Little is known of how Anna was received at the French court, or how soon she learned the French language. Some tension could have arisen when Anna failed to produce an heir who was much desired. She prayed hard, addressing herself to God and to St Vincent, the patron saint of the French, asking for the boon of a son. She pledged to found a monastery if she was granted her request. And finally, either thanks to her fervent prayers, or more likely to the untiring efforts of her forty-five year old husband (rather an advanced age by the eleventh-century standards) in 1053, she gave birth to her first-born son who was christened Philip (one of the possible motivations that determined the name of the child was Anna’s lineage — her grandfather Volodymyr, converted to Christianity, married a Byzantine princess, who was a representative of the Byzantine Macedonian dynasty that claimed its descent from the Macedonian king Philip).

An arranged marriage can hardly be a union of love, respect and duty being more likely feelings, and it is not at all surprising that Anna fell in love while still married to Henry. Her paramour was Raul III Peronn, Count of Crepis and Valois, who was the first to succumb to the charms of the fair queen. Raul, a married man, was a descendant of Charlemagne and a powerful feudal lord to be reckoned with. Pope Nicholas II, learning of the queens’ extramarital affair, sent her a message, admonishing her and reminding her of her obligations and responsibility before God, her husband and her children.

But even after the death of her husband, there must have been some obstacles on her way to a second marriage and the enterprising and lovesick Raul abducted her during a hunt in a forest in the vicinity of Senlisse, and announced his marriage to Anna. The next pope, Alexander II refused to recognize this marriage and insisted that Raul’s marriage to Agnes of Baraban remain valid. When Raul persisted, the pope excommunicated him, but the count did not “return into the bosom of his family” as he was urged to do, and lived with his beloved Anna until his death in 1074.

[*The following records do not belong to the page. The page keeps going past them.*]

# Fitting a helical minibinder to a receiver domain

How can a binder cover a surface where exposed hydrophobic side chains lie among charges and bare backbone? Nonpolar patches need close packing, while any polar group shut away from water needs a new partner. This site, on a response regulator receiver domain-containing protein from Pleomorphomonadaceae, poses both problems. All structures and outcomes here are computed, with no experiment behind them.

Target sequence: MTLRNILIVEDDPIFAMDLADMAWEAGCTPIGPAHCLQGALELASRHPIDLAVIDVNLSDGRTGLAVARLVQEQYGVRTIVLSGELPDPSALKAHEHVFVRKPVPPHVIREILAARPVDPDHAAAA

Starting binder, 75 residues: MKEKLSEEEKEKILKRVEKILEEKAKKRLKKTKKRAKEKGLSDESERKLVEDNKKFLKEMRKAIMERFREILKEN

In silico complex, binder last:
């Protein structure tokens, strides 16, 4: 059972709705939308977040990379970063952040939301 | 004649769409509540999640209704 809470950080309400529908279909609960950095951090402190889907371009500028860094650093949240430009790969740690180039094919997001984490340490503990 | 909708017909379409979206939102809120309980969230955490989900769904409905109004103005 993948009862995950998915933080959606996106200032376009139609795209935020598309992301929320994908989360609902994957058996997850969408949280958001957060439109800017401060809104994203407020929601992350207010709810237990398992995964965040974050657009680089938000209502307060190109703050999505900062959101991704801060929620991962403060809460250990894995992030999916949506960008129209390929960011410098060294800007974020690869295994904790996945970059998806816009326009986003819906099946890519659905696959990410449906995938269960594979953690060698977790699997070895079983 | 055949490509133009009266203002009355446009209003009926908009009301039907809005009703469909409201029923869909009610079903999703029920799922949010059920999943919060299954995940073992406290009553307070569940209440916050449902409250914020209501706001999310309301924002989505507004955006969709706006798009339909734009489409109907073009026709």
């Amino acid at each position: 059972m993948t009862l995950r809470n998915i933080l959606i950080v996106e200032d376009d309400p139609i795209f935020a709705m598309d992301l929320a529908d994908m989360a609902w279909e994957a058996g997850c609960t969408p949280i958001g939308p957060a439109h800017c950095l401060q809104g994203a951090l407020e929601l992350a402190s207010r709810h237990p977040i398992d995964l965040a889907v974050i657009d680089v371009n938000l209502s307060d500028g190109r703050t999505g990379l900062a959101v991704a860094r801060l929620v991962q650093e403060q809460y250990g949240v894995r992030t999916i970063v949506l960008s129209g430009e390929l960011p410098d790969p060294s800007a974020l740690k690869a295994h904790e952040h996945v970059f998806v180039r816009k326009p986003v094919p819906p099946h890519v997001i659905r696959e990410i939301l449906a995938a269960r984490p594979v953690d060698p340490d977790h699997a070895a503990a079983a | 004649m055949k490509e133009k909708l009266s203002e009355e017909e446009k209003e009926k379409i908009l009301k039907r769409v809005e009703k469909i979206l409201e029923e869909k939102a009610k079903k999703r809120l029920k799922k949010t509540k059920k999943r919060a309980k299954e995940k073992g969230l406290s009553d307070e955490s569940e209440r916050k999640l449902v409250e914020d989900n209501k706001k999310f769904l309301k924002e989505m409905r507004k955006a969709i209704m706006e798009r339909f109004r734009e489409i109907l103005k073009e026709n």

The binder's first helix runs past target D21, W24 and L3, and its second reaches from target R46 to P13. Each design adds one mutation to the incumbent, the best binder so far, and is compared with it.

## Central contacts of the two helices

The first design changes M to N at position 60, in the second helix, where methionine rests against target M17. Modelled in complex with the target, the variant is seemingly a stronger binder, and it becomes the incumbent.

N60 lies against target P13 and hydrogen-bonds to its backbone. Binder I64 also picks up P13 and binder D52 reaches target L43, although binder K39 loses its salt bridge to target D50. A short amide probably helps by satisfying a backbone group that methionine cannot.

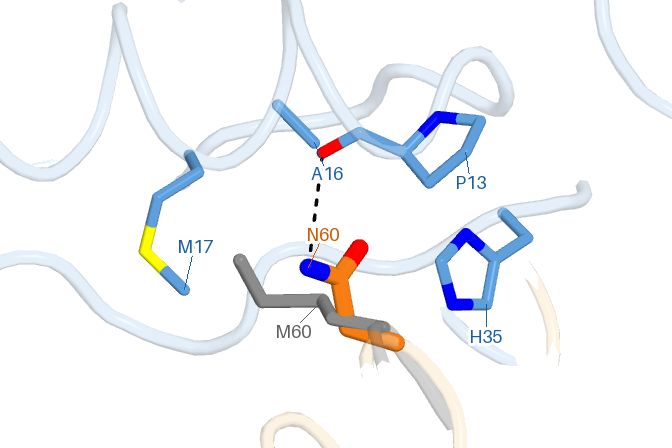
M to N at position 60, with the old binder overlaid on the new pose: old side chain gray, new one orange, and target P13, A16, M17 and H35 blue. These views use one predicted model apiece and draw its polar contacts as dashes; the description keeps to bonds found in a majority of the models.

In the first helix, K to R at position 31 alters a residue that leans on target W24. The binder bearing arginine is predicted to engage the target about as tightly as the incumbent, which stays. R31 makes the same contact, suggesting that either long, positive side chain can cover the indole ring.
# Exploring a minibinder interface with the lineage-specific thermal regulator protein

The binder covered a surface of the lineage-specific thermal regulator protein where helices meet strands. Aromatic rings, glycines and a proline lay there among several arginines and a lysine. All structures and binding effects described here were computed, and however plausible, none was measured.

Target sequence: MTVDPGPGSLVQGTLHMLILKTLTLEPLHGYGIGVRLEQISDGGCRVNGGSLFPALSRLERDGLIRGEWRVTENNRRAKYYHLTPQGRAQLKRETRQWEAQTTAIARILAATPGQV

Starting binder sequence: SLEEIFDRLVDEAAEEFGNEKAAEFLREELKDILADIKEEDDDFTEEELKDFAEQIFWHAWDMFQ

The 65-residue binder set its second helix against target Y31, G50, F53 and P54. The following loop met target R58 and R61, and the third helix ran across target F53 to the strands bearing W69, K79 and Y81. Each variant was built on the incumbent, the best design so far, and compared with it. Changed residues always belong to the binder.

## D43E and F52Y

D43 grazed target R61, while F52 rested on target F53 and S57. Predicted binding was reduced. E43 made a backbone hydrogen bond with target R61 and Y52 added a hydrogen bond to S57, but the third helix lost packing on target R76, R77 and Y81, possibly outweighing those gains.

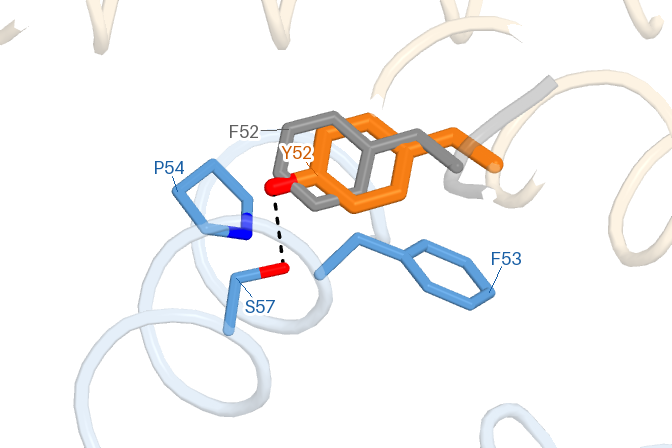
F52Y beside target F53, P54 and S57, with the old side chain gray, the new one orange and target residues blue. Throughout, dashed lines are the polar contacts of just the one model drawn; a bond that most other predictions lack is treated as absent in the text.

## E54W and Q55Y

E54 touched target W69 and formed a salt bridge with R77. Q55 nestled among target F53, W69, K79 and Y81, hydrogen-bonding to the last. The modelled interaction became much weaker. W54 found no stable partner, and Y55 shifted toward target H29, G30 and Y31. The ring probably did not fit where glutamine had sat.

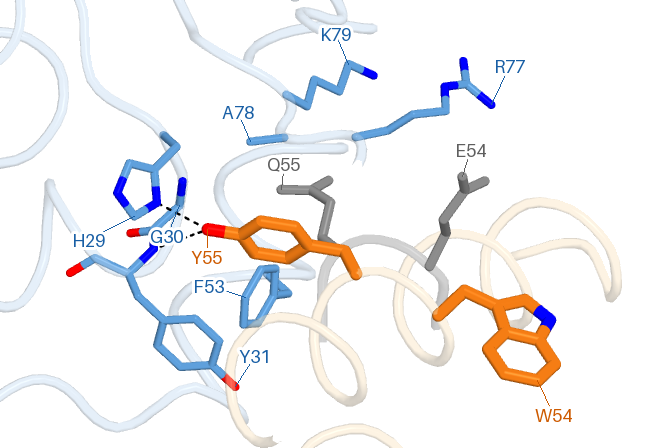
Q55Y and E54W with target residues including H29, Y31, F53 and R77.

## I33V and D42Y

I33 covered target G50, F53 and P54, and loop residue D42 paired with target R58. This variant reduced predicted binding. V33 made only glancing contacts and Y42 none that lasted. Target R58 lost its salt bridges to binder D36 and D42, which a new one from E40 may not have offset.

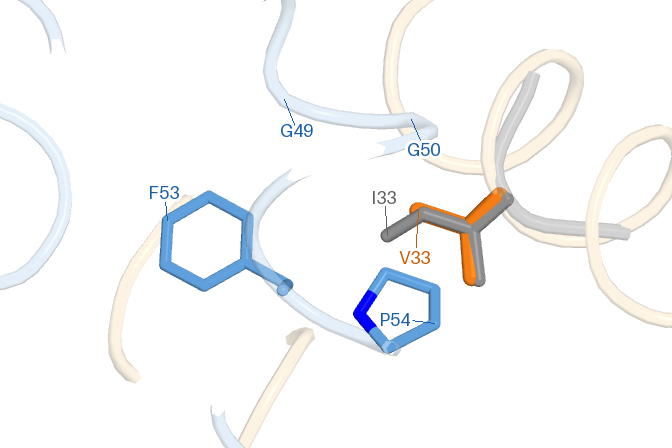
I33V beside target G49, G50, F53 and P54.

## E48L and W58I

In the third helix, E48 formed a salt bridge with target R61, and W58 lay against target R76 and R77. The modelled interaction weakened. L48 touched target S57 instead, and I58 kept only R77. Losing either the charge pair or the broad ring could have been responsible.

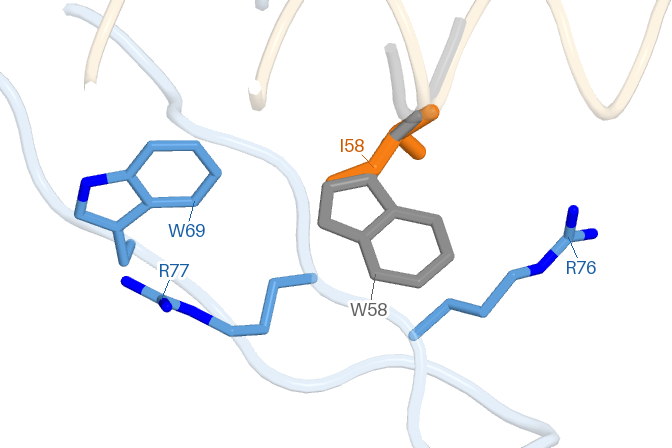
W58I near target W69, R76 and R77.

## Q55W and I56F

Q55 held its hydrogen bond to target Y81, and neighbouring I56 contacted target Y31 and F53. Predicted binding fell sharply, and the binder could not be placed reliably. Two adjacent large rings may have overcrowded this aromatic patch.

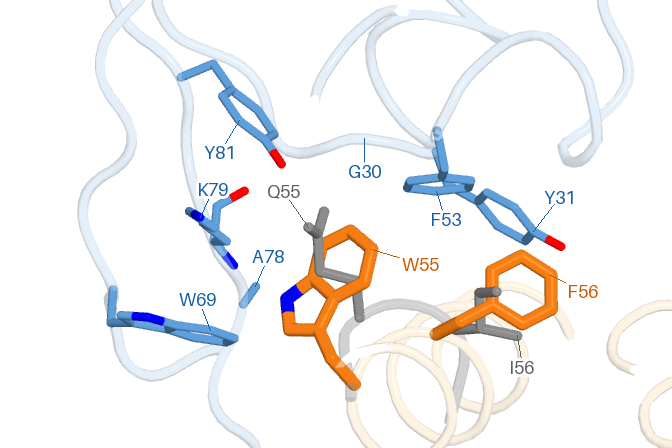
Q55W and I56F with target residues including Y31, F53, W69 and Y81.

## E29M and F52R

In 1060 Henry I died leaving the throne to Philip who was only seven years old then. Anna became the regent ruling the country in the name of her son. And she did found a monastery dedicated to St Vincent in Senlisse, not far from Paris. Only a chapel has survived. There is a monument to Anne of Rus that stands next to the chapel with an inscription on the pedestal that says, Anne of Rus, Queen of France, Founder of this Church in 1066.

Philip was not her only child. Her son Robert died in adolescence, and her son Hugh (Hugues) joined the first Crusades. He was also the founder of the Orleans branch of the French royal house. The Capetian dynasty ruled in the direct line until 1328, and, through its Valois, Orleans and Angouleme branches, it lasted until the year 1589, when after the death of Henry III, the first of the Bourbons became king.

Anna must have taken a certain part in running the affairs of the state since some of the official documents of the times of her husband Henry I and her son Philip bear her signature. 

Later years

Anna’s regency officially ended in 1067 when Philip was fourteen and thought fit to rule on his own. In 1071 Philip married Berthe of France and the available evidence suggests that Anna was forced to leave the court altogether and retire to her estates of Vernin of Chateaunef-sur-Loire. There is some evidence that she returned to the court and was even engaged to a certain extent in the affairs of the state — the document that confirms royal privileges to the Nunnery of the Virgin bears her signature and she is referred to in it as “Mother of King Philip.”

It is not known when Anna died or where she was buried. According to some historians she returned to Kyiv to die; others claim that she died in France and was buried in the Vilier Abbey not far from Forte-Aleps. Philip died in 1108 was buried in the Abbey of Saint Benut-sur-Loire. His tomb is still extent.